- TASK ITEM
Every line in the data below that holds "helix" should be found and copied.

Dataset entries:

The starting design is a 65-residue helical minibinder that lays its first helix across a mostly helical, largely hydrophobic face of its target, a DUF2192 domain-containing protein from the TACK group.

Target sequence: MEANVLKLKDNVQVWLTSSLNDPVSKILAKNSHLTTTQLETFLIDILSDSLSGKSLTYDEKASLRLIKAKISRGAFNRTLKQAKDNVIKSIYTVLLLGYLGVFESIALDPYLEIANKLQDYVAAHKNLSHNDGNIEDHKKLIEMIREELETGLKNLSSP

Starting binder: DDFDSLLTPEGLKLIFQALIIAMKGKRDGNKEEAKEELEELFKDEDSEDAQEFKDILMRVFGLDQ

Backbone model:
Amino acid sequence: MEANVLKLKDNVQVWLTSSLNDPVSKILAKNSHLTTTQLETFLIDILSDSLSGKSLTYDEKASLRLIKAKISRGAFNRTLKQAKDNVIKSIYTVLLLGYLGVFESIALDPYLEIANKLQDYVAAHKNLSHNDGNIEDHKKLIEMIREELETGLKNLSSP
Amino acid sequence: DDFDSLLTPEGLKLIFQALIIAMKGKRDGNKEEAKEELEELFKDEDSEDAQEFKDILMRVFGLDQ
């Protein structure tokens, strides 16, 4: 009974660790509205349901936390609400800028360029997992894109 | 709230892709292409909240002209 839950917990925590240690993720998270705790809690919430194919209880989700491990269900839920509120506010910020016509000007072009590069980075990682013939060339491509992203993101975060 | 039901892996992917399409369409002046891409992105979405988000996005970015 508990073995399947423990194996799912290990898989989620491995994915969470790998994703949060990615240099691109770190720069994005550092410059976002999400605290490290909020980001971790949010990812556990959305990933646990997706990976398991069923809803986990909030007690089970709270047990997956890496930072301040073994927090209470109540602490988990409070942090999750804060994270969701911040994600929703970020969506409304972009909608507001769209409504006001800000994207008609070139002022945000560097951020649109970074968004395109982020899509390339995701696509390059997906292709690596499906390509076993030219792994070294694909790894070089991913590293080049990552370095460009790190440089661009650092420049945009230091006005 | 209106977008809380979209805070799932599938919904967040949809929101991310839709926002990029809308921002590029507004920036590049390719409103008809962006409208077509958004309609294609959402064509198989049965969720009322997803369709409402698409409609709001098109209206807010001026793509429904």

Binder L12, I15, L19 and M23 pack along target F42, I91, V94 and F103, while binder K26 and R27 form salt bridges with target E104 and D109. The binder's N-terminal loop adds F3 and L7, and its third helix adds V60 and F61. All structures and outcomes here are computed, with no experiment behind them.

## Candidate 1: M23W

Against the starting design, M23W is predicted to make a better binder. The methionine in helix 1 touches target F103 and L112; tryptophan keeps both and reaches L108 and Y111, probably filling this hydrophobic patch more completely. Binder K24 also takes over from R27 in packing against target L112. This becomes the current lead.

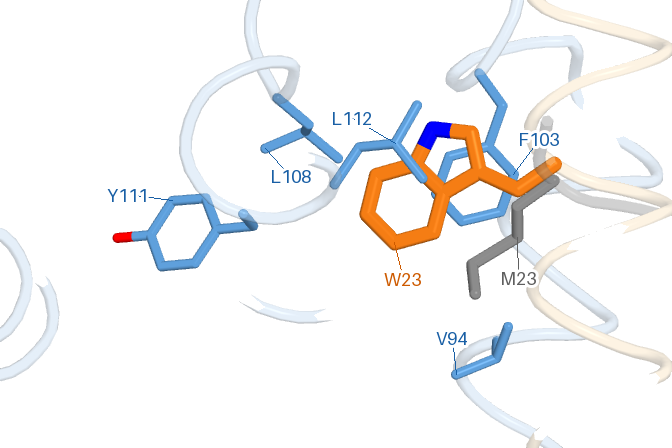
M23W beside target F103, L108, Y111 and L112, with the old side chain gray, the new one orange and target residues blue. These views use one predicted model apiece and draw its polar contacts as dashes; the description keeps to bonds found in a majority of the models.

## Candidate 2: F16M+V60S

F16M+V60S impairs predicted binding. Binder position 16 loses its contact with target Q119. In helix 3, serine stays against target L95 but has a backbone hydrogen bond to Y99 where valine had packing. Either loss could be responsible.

- ANSWER TO THE EXERCISE
The starting design is a 65-residue helical minibinder that lays its first helix across a mostly helical, largely hydrophobic face of its target, a DUF2192 domain-containing protein from the TACK group.
Binder L12, I15, L19 and M23 pack along target F42, I91, V94 and F103, while binder K26 and R27 form salt bridges with target E104 and D109. The binder's N-terminal loop adds F3 and L7, and its third helix adds V60 and F61. All structures and outcomes here are computed, with no experiment behind them.
Against the starting design, M23W is predicted to make a better binder. The methionine in helix 1 touches target F103 and L112; tryptophan keeps both and reaches L108 and Y111, probably filling this hydrophobic patch more completely. Binder K24 also takes over from R27 in packing against target L112. This becomes the current lead.
F16M+V60S impairs predicted binding. Binder position 16 loses its contact with target Q119. In helix 3, serine stays against target L95 but has a backbone hydrogen bond to Y99 where valine had packing. Either loss could be responsible.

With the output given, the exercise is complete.